Bria’s offering est le titre de mon tout premier mix de 8 minutes. Il m’a permis d’être signé dans le label Yoruba Records d’Osunlade, avec une belle avance de 1500 euros, alors que je ne m’y attendais pas. Ce fut le vrai début de ma carrière. J'ai multiplié les collaborations avec des artistes de haut niveau comme Louie Vega pour ne citer que lui. La suite de l'histoire, vous la connaissez…
Vous êtes à Dakar pour animer une soirée d’Electrafrique. Quels sont vos liens avec ce réseau et avec le pays de la Teranga en général ?
Electrafrique est un réseau d’artistes évoluant dans la musique électronique, qui a été fondé par DJ Cortega, un bon ami à moi. Nous nous sommes rencontrés pour la première fois à Naïrobi (Kenya), où j’étais invité pour un show au festival Blankets and Wine. DJ Cortega m’a alors proposé d’animer une de ses soirées Electrafrique, qu’il organisait en ce temps à Nairobi.
Maintenant qu’il s’est établi à Dakar, il y organise les soirées et nous continuons de collaborer. Il a fait appel à moi pour l’animation de la 9e édition en 2017 et pour celle de la 16e édition, pour laquelle je suis à présent ici.
Il faut cependant dire que ma première venue à Dakar remonte à 2014, pour un spectacle que j’avais co-organisé avec DJ Tchoub Tchoub et Gnagna Koné. Aussi, j’ai des liens forts avec le pays de la Teranga, car j’ai de nombreux amis d’enfance qui y vivent.
Vous venez de Bria, une région du cœur de la Centrafrique. Comment vivez-vous les crises que traverse ce pays ?
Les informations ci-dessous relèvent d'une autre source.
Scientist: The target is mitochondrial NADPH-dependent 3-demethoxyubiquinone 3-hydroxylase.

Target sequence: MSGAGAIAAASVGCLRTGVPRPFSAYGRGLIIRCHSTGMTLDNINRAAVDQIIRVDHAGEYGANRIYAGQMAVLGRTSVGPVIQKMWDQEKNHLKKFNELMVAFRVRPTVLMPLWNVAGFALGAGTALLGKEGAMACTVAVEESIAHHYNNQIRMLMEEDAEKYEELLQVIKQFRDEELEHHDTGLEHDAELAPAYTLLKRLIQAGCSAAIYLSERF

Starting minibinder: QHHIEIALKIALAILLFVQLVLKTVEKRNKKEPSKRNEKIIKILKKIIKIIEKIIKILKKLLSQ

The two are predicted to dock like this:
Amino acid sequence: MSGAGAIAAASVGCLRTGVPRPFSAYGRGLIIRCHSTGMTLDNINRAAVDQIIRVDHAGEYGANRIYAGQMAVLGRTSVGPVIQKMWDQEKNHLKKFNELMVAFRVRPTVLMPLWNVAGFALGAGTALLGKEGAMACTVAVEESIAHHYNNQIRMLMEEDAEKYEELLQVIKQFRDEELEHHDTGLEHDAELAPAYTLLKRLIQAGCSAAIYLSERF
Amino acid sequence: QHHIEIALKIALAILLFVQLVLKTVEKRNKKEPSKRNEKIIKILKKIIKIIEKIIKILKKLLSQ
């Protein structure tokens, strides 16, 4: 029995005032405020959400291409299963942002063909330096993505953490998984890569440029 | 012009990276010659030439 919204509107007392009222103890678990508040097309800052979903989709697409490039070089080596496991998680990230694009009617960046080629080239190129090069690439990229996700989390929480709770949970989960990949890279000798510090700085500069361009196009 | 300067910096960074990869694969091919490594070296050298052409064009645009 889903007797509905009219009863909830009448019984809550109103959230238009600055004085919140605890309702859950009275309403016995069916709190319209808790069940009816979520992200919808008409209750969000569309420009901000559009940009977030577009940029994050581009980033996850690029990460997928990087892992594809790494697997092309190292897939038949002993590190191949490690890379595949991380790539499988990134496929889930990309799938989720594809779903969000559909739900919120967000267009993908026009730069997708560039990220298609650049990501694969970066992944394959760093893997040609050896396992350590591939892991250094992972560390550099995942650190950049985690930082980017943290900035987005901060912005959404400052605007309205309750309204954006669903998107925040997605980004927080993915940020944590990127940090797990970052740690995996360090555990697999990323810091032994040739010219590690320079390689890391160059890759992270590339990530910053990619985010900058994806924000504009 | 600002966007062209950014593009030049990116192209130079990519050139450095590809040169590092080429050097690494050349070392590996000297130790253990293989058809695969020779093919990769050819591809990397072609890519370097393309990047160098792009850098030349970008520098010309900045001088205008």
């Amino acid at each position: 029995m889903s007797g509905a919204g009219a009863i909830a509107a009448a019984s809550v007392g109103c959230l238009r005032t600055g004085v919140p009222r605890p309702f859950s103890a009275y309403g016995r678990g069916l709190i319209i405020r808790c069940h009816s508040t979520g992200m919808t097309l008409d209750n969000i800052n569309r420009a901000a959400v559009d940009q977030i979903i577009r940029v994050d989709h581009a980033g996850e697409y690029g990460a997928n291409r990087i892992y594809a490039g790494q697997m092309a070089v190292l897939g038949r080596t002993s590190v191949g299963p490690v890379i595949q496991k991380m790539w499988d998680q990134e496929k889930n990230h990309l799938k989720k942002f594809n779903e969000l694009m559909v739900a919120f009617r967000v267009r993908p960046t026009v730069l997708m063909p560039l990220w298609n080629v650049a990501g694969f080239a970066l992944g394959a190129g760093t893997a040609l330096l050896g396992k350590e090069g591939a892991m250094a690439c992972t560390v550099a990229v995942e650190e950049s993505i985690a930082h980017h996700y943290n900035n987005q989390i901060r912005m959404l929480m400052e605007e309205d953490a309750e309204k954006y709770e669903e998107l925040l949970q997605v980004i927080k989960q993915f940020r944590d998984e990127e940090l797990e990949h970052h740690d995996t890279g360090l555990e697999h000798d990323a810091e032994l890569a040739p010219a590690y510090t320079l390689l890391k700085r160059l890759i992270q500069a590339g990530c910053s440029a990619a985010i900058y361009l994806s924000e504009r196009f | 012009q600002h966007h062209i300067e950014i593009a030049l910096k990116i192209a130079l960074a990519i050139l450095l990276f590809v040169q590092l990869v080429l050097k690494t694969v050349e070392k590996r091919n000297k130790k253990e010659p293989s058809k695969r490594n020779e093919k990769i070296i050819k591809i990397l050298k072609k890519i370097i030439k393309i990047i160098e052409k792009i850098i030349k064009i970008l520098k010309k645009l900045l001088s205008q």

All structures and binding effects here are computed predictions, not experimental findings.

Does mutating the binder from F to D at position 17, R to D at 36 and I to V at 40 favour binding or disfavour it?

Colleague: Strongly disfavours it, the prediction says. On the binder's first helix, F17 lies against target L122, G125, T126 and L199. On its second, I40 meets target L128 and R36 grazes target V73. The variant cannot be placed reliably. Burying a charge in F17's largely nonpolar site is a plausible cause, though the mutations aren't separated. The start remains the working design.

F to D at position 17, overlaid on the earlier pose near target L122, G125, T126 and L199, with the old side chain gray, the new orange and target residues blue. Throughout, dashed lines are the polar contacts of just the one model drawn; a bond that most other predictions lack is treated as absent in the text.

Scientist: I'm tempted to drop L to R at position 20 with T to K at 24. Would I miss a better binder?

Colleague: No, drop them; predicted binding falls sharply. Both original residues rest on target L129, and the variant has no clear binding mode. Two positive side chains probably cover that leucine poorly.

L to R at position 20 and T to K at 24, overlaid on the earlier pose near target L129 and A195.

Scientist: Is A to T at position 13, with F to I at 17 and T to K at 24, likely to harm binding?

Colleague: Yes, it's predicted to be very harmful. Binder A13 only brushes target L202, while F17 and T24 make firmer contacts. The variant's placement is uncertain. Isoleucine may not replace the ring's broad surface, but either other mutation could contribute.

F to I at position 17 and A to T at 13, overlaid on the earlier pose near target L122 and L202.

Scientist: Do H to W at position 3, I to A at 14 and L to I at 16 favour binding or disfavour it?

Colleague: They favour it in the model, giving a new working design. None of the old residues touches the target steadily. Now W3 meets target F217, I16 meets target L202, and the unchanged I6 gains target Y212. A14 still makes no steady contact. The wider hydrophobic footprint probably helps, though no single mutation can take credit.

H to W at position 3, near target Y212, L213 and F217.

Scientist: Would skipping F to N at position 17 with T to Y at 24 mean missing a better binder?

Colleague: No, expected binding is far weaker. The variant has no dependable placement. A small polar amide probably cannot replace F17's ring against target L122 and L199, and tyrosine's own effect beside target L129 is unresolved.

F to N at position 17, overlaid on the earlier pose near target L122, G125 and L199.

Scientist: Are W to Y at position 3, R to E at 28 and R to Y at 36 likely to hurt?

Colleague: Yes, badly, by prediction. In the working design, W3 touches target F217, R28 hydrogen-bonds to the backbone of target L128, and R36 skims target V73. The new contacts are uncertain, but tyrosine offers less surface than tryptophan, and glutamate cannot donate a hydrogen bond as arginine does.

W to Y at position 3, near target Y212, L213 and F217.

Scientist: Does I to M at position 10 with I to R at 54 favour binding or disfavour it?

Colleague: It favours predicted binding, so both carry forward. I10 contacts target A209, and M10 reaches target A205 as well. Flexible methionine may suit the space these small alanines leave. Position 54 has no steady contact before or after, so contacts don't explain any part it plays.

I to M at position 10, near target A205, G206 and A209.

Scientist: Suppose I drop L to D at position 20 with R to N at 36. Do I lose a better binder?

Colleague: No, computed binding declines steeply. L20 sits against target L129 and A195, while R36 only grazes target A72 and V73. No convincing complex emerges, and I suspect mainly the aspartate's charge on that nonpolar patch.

Avec beaucoup de chagrin ! Notre nation est très riche et elle a une terre généreuse. Mais quelques-uns d’entre nous se sont laissés aveuglés par la soif du pouvoir et l’appât du gain, au point de verser sans remords, le sang de leurs compatriotes.
Beaucoup aussi se laissent embarquer dans ces guerres sans fondement, du seul fait de leur ignorance. Avec toutes les années blanches que le pays a connu, un sérieux souci d’éducation se pose. La conséquence immédiate, c’est que nous avons une importante partie de notre jeunesse qui est non instruite et facilement manipulable.
Mais au fond de moi, je continue de croire que les choses changeront. À mon niveau je me bats comme je peux, pour faire reconnaître le talent de ma nation la République Centrafrique, que j’adore malgré tout.
Pour finir, pouvez-vous nous dire un petit mot sur votre actualité musicale ?
Oui bien sûr ! Chaque mois, depuis mai 2017, je sors un single. J’ai récemment collaboré avec DJ Spilulu et les 2 artistes congolais Kanga Mutu et H Baraka, sur une oeuvre en collectif. J’ai également travaillé sur un mix titré Soulstar, avec l’artiste sud-africain Ivili. Vous reconnaîtrez aussi mon empreinte sur le titre « Mwasi na ngai » de Kaysha et Badi. J’envisage sortir mon 3e album d’ici à la fin de l’année.